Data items
========================
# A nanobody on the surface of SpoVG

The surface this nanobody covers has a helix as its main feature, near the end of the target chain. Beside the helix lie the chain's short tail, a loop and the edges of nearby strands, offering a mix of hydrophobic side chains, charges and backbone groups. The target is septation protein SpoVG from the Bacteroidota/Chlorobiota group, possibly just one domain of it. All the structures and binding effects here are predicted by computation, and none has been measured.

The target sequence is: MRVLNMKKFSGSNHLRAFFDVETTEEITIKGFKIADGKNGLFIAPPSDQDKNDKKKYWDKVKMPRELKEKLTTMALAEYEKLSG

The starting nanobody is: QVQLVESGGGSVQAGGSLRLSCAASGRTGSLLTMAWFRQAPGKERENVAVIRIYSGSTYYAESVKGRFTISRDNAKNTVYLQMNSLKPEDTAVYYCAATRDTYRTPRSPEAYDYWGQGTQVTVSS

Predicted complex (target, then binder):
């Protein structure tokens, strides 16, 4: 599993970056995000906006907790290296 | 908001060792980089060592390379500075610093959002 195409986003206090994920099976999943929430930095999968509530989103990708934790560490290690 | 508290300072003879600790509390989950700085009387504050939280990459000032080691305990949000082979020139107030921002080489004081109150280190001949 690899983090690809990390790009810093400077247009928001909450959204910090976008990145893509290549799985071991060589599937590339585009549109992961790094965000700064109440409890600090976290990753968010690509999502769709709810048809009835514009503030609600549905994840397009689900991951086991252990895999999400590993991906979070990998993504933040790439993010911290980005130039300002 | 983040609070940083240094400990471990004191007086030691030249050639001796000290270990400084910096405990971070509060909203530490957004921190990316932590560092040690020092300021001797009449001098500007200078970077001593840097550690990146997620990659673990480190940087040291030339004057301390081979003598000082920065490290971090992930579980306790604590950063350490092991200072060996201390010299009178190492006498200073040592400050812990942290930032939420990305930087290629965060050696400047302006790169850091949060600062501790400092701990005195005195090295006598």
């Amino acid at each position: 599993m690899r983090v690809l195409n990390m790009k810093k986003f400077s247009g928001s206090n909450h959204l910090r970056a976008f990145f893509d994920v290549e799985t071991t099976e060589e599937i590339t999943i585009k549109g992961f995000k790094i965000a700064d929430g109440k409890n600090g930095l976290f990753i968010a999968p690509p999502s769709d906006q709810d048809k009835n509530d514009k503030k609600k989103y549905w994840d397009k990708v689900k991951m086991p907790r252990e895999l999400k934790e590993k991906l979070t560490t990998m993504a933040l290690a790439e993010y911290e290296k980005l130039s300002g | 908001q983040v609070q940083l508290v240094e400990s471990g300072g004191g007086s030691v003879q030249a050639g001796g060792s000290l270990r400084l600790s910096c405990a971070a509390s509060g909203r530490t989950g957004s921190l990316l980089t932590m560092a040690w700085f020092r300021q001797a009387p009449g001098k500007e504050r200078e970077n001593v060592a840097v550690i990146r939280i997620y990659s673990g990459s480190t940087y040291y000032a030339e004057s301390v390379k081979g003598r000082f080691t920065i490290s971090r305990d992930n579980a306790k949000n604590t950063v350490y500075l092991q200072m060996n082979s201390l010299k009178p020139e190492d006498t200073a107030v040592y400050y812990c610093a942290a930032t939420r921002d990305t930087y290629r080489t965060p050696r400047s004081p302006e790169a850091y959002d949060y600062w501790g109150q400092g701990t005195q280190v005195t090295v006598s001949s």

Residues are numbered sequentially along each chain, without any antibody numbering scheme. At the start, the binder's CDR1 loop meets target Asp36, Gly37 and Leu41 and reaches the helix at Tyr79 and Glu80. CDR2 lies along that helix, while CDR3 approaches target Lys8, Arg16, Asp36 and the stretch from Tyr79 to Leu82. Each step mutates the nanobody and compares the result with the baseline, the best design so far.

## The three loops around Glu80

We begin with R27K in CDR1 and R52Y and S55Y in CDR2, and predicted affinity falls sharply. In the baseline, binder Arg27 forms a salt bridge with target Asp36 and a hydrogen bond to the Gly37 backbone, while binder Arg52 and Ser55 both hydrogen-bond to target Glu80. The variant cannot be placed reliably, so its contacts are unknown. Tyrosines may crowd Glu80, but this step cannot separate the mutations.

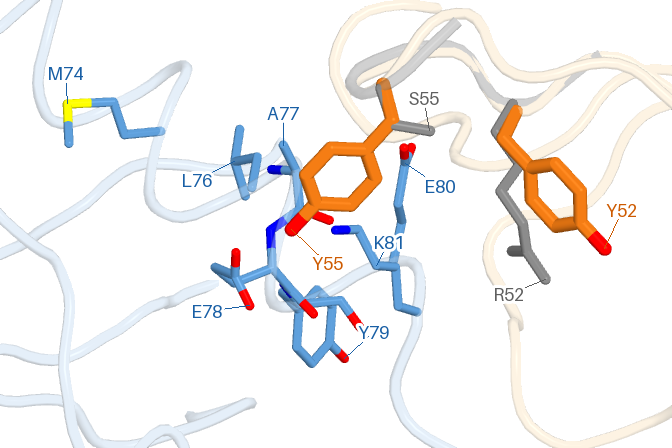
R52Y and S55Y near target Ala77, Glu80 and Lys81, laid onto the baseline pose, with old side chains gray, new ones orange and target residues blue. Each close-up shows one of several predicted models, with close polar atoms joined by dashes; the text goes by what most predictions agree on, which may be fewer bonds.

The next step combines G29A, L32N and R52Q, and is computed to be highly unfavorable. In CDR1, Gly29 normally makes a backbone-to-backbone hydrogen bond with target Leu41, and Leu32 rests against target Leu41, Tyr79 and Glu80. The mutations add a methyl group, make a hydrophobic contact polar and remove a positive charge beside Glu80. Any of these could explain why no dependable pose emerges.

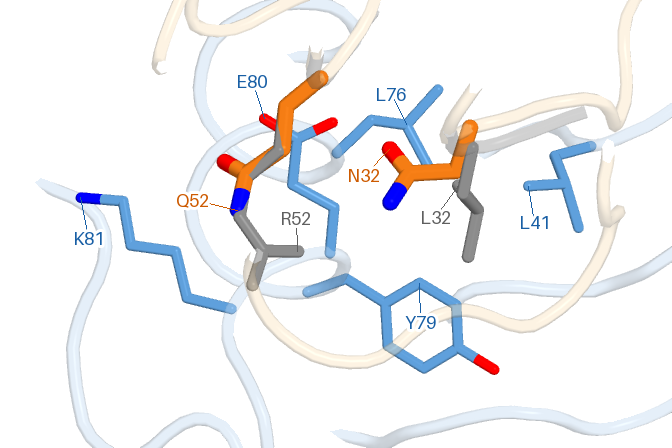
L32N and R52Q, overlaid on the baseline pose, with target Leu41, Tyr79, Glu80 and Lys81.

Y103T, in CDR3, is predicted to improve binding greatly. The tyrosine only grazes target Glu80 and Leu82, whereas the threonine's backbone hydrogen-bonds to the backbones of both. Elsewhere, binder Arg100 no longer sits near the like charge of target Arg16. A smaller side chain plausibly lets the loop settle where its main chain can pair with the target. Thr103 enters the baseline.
========================
_ACTION ITEM_.
Quote exactly the first line of the data and every line after it through the one holding "Predicted complex (target, then".

_SOLVED PROBLEM_.
# A nanobody on the surface of SpoVG

The surface this nanobody covers has a helix as its main feature, near the end of the target chain. Beside the helix lie the chain's short tail, a loop and the edges of nearby strands, offering a mix of hydrophobic side chains, charges and backbone groups. The target is septation protein SpoVG from the Bacteroidota/Chlorobiota group, possibly just one domain of it. All the structures and binding effects here are predicted by computation, and none has been measured.

The target sequence is: MRVLNMKKFSGSNHLRAFFDVETTEEITIKGFKIADGKNGLFIAPPSDQDKNDKKKYWDKVKMPRELKEKLTTMALAEYEKLSG

The starting nanobody is: QVQLVESGGGSVQAGGSLRLSCAASGRTGSLLTMAWFRQAPGKERENVAVIRIYSGSTYYAESVKGRFTISRDNAKNTVYLQMNSLKPEDTAVYYCAATRDTYRTPRSPEAYDYWGQGTQVTVSS

Predicted complex (target, then binder):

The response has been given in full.